Помню: однажды, вбежав в спальню матери, я вдруг увидал себя
в небольшое трюмо (в овальной раме орехового дерева, стоявшее напротив
двери) — и на минуту запнулся: на меня с удивленьем и даже некоторым
страхом глядел уже довольно высокий, стройный и худощавый мальчик в коричневой
косоворотке, в черных люстриновых шароварах, в обшарпанных, но ловких козловых
сапожках. Много раз, конечно, видал я себя в зеркале и раньше и не запоминал
этого, не обращал на это внимания. Почему же обратил теперь? Очевидно, потому,
что был удивлен и даже слегка испуган той переменой, которая с каких то
пор, — может быть, за одно лето, как это часто бывает, — произошла во
мне и которую я наконец внезапно открыл. Не знаю точно, когда, в какое время
года это случилось и сколько мне было тогда лет. Полагаю, что случилось осенью,
судя по тому, что, помнится, загар мальчика в зеркале был бледный, такой, когда
он сходит, выцветает, и что был я, должно быть, лет семи, а более точно знаю
только то, что мальчик мне понравился своей стройностью, красиво выгоревшими на
солнце волосами, живым выраженьем лица — и что произошло несколько испуганное
удивление. В силу чего? Очевидно, в силу того, что я вдруг увидал (как
посторонний) свою привлекательность, — в этом открытии было, неизвестно
почему, даже что-то грустное, — свой уже довольно высокий рост, свою
худощавость и свое живое, осмысленное выраженье: внезапно увидал, одним словом,
что я уже не ребенок, смутно почувствовал, что в жизни моей наступил какой-то
перелом и, может быть, к худшему…
И так оно и было на самом деле. Преимущественное запоминание
только одних счастливых часов приблизительно с тех пор кончилось, — что
уже само по себе означало не малое, — и совпало это с некоторыми опять
совсем новыми и действительно нелегкими познаниями, мыслями и чувствами,
приобретенными мною на земле. Я вскоре после того узнал одного замечательного в
своем роде человека, вошедшего в мою жизнь, и начал с ним свое ученье. Я
перенес первую тяжелую болезнь. Пережил новую смерть — смерть Нади, потом
смерть бабушки…
XII
Человек в сюртучке, неожиданно появившийся однажды на нашем
дворе в ледяной и ненастный весенний день, появился у нас снова, — когда
именно, не помню, но появился.
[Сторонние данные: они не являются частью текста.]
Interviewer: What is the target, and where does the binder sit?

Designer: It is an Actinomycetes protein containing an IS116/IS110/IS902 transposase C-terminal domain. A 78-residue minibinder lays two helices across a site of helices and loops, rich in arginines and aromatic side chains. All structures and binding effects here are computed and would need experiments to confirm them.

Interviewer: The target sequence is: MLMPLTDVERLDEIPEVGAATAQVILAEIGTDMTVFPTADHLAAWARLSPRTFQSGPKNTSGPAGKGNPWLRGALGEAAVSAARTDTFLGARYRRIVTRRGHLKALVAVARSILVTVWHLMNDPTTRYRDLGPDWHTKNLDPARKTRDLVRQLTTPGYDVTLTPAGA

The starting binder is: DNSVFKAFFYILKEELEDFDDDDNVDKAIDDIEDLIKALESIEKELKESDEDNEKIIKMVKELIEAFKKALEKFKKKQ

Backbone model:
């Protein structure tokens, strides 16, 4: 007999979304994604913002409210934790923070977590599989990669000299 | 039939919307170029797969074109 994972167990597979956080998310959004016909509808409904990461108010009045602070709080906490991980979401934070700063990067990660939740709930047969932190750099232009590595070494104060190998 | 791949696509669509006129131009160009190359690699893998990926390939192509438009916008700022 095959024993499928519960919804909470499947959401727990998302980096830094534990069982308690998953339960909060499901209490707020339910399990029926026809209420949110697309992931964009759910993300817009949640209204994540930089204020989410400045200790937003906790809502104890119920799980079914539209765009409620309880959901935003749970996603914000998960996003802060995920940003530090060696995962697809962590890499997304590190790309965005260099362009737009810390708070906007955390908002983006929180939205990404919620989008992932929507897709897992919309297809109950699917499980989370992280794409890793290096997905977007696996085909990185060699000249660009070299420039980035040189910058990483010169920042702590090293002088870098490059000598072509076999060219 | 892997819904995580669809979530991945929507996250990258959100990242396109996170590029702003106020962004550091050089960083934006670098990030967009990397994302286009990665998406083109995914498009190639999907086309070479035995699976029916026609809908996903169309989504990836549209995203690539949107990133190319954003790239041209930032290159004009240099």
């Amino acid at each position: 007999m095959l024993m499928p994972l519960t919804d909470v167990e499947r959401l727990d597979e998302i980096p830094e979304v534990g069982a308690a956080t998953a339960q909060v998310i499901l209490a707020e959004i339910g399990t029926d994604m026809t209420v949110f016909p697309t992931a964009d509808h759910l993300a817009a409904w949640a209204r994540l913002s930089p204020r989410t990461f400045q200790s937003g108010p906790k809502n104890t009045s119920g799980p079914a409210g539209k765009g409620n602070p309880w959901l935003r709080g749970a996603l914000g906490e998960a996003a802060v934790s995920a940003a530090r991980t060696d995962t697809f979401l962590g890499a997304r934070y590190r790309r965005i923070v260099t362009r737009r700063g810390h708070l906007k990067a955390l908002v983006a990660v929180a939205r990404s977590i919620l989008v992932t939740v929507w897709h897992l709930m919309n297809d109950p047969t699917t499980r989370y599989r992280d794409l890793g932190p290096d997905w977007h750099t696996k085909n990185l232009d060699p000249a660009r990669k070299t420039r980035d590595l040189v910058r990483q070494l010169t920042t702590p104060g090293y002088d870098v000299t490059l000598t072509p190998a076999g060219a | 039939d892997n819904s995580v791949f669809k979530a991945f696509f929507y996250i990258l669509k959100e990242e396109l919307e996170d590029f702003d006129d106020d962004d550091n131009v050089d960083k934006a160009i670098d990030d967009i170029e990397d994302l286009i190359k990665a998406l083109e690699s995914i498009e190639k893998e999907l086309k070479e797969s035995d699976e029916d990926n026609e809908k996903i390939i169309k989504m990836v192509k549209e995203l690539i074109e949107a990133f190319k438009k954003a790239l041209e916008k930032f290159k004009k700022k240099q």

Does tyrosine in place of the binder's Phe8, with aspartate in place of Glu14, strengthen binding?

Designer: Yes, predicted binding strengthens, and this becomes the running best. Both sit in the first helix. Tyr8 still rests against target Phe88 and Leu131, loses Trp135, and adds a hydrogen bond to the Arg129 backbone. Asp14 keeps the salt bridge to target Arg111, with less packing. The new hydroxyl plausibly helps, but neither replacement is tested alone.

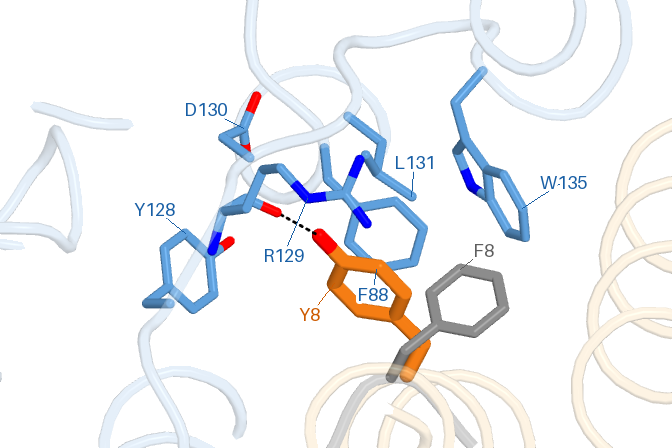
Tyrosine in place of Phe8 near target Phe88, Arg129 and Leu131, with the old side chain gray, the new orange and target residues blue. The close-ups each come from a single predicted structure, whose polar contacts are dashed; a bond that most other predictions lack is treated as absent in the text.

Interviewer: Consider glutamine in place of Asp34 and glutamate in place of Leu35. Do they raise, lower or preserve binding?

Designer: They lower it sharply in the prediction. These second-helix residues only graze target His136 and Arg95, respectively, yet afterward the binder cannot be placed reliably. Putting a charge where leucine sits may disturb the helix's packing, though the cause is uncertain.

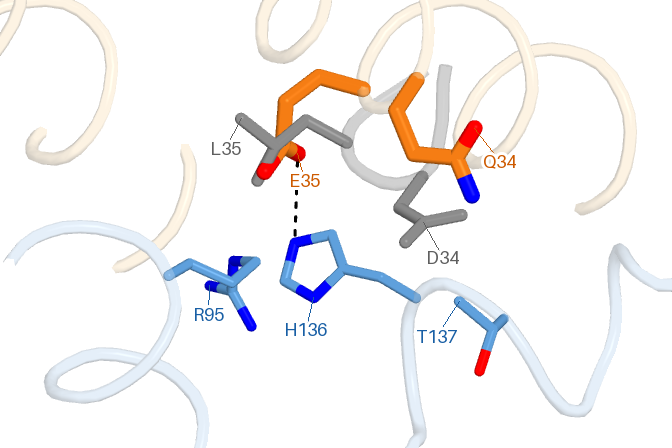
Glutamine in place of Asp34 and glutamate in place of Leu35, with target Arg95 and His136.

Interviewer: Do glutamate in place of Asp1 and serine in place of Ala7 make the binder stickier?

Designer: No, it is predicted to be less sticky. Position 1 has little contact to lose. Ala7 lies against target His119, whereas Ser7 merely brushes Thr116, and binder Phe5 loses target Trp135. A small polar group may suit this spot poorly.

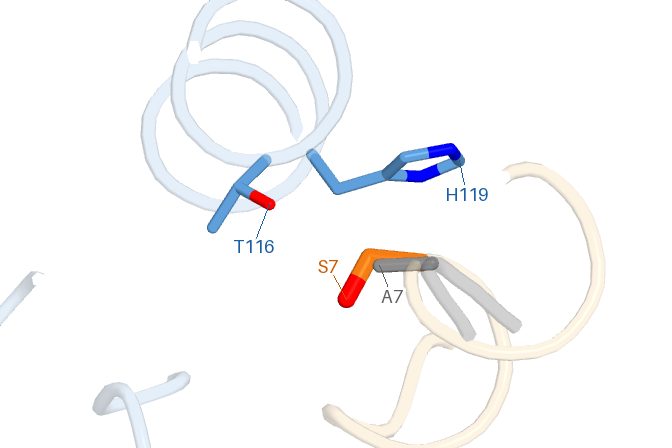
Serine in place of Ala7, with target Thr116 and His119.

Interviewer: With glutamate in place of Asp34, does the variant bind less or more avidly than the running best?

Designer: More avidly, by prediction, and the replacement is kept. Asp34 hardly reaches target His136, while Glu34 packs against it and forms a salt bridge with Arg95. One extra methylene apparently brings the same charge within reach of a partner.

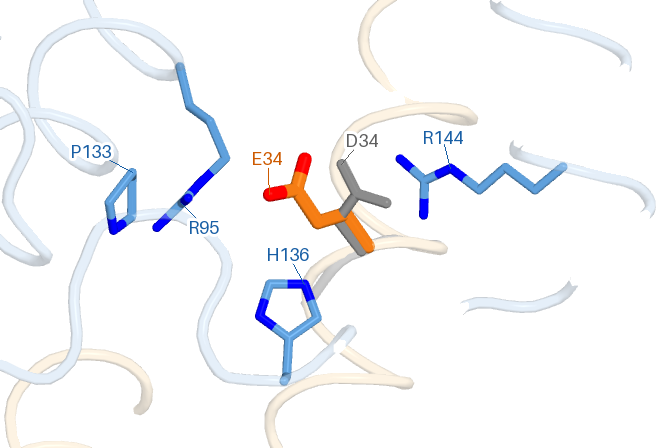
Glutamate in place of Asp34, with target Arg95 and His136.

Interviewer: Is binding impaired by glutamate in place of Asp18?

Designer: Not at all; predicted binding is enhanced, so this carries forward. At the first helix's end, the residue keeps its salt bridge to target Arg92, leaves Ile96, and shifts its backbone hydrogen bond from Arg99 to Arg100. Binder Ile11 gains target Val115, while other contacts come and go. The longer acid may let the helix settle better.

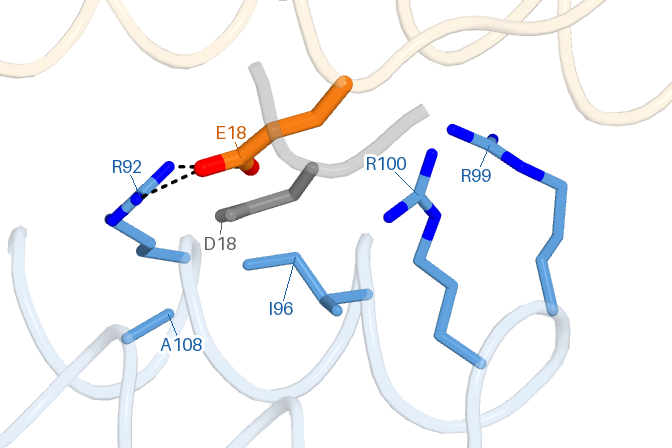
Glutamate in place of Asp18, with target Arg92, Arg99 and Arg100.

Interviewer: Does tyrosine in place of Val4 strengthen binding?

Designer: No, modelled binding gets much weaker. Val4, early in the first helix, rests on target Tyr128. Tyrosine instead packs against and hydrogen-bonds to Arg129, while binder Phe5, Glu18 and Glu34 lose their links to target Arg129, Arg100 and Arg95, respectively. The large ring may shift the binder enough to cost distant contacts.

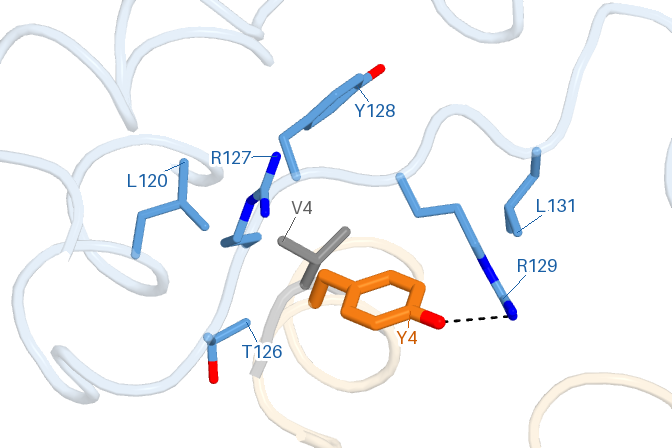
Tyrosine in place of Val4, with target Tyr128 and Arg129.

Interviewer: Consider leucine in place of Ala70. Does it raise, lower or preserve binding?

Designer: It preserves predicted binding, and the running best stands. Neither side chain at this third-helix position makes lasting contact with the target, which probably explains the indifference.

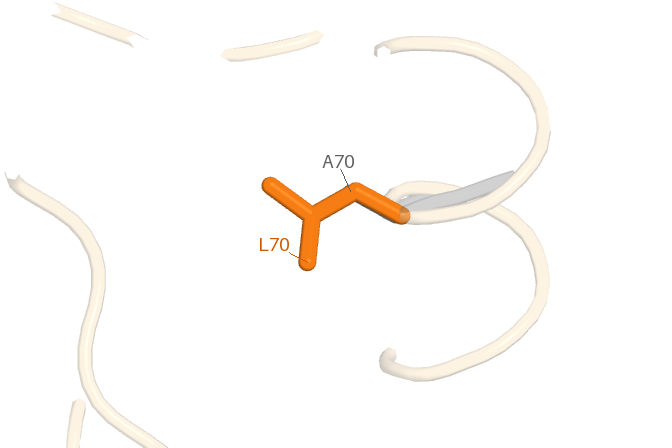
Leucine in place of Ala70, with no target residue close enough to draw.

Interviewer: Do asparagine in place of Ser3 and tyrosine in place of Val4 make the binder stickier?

И оказался этот человек действительно несчастным
человеком, только совсем особого рода, то есть не просто несчастным, а
создавшим свое несчастье своей собственной волей и переносившим его даже как бы
с наслаждением, — оказался, словом, принадлежащим к тому ужасному разряду
русских людей, который я, разумеется, понял как следует только впоследствии, в
годы зрелости. Звали его Баскаковым, он происходил из богатой и родовитой
семьи, был умен, талантлив и, следовательно, мог жить не хуже, если не лучше,
многих. Однако не даром был он худ, сутул, горбонос, темнолик «точно чорт», как
говорили про него: характер у него был сумасшедший, он, еще будучи лицеистом, с
проклятиями бежал из дому после какой-то ссоры с отцом, затем, когда умер отец,
так взбесился на брата при разделе наследства, что в клочки порвал раздельный
акт, плюнул брату в лицо, крикнув, что он, «когда такое дело», знать не желает
никакого дележа, не берет на свою долю ни гроша, и опять и уже навсегда крепко
хлопнул дверью родного дома. С тех пор и началась его скитальческая жизнь: ни
на одном месте, ни в одном доме он не мог ужиться даже несколько месяцев. Не
ужился он и у нас сначала: вскоре после его первого появления на нашем дворе
они с отцом чуть не порезались кинжалами. Но во второй раз случилось чудо:
Баскаков через некоторое время заявил, что остается у нас навеки, — и
прожил у нас целых три года, до моего поступления в гимназию. Он даже
признался, что, относясь вообще к людям только с презреньем и ненавистью, он
горячо полюбил всех нас, особенно меня. Он стал моим воспитателем и учителем, и
через некоторое время горячо привязался и я к нему, что и было источником
многих очень сложных и сильных чувств, испытанных мною в близости с ним.